## Supplied material
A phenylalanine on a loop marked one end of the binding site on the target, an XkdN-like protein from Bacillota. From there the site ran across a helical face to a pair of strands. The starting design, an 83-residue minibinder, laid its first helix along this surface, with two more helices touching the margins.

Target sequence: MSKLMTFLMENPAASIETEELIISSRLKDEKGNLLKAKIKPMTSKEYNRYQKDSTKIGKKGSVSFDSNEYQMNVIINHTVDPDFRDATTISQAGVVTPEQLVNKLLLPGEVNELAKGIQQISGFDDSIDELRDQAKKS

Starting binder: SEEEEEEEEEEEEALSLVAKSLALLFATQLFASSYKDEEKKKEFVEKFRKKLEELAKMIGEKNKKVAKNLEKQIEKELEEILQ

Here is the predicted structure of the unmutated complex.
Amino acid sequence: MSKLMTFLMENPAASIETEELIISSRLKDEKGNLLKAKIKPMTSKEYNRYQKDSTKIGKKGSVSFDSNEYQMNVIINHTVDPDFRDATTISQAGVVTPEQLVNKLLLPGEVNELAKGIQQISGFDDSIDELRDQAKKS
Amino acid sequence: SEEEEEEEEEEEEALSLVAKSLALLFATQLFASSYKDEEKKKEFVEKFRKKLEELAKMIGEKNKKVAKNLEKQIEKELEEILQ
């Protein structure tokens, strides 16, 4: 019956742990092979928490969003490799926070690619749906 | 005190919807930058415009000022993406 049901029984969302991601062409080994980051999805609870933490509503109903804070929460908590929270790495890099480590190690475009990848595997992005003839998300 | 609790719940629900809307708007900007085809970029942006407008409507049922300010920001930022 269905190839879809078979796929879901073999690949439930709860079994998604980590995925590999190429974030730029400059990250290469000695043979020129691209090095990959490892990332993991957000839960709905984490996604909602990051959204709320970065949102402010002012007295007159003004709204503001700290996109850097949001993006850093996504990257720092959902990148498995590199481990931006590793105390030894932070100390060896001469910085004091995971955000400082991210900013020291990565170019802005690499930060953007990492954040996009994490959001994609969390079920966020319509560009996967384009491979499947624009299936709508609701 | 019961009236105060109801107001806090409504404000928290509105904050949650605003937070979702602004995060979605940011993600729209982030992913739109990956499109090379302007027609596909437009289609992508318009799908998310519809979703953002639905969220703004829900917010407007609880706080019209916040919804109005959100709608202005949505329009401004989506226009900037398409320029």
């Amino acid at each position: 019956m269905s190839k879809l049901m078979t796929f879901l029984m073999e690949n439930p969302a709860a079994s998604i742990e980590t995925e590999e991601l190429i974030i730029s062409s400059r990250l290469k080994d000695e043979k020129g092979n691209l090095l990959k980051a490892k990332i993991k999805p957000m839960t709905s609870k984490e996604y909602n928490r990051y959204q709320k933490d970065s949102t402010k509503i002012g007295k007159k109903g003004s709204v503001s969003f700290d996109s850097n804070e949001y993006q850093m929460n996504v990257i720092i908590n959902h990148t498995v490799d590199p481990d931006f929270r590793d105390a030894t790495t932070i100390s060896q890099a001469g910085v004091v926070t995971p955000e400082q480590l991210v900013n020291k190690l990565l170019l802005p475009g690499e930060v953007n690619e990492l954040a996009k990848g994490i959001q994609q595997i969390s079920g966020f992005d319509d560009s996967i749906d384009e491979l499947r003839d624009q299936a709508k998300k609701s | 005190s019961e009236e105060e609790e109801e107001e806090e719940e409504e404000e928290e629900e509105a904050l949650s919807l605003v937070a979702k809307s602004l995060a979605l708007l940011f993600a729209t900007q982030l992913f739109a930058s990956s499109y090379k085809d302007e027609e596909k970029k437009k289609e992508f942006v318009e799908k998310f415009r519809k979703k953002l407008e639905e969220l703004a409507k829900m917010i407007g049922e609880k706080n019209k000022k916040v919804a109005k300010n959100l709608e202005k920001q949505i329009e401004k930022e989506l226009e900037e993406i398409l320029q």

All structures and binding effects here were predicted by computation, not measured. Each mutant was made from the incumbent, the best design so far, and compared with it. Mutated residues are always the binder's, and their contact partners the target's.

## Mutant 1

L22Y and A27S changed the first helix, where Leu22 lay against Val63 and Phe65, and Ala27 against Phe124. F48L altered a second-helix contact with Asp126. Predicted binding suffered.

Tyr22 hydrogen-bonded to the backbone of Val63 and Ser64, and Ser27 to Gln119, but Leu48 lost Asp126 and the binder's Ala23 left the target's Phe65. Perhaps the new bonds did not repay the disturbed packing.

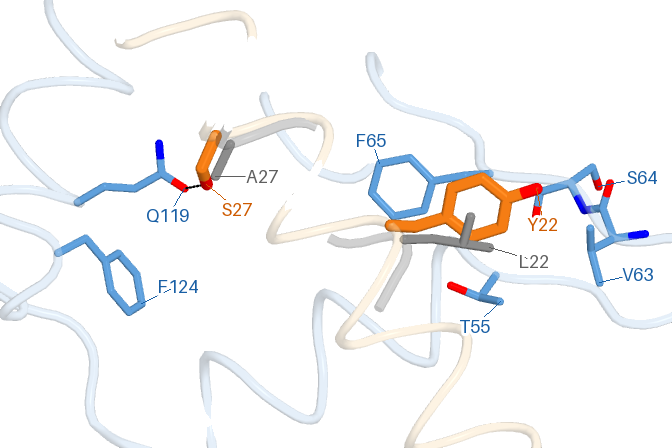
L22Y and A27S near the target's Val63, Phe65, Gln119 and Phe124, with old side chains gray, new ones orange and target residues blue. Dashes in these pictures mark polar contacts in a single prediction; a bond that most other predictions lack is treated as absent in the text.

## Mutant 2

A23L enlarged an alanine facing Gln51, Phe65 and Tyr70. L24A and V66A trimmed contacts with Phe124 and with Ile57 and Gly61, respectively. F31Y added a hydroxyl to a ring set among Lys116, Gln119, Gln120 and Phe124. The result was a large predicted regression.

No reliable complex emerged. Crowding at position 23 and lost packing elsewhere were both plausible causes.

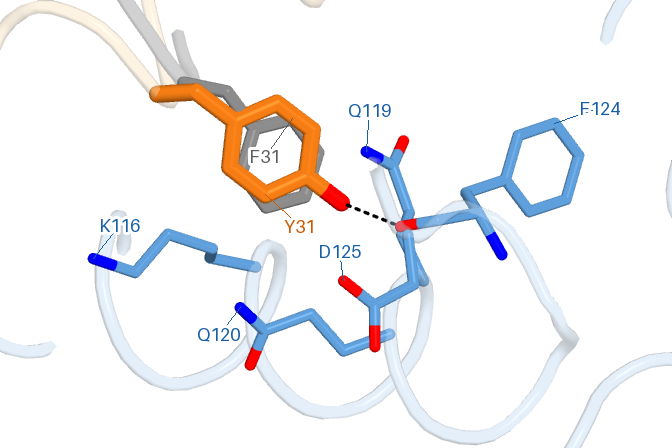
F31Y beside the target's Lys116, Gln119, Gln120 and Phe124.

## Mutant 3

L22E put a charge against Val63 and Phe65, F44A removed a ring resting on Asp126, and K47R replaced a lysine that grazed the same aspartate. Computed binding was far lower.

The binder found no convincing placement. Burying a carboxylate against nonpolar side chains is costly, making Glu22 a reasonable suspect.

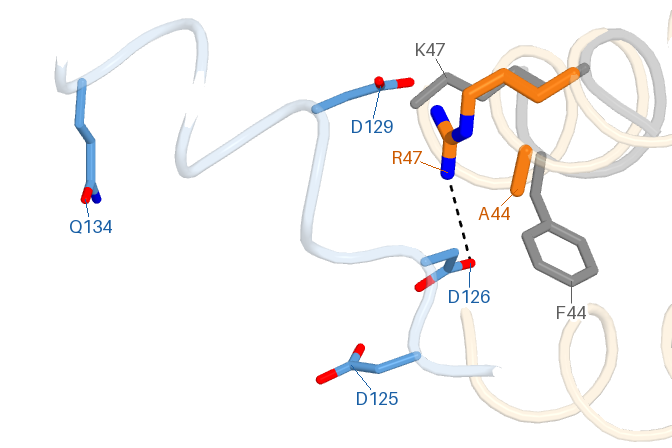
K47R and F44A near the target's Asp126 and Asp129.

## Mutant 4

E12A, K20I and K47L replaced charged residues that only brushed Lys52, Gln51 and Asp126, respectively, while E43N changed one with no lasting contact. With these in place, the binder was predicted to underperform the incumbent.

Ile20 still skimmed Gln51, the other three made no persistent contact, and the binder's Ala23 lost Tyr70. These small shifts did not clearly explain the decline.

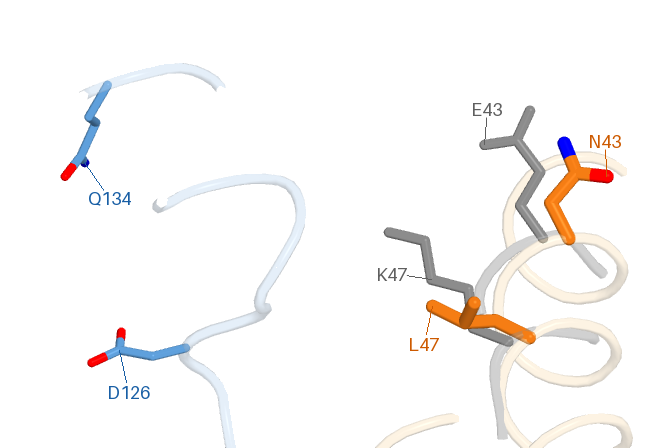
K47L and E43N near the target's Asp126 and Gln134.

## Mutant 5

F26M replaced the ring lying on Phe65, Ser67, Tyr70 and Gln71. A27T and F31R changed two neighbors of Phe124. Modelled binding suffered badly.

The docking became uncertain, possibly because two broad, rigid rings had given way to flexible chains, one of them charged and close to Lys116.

## How to complete this task
For the word "respectively", state how many lines of the entries contain it, with nothing else.

## Expected output
2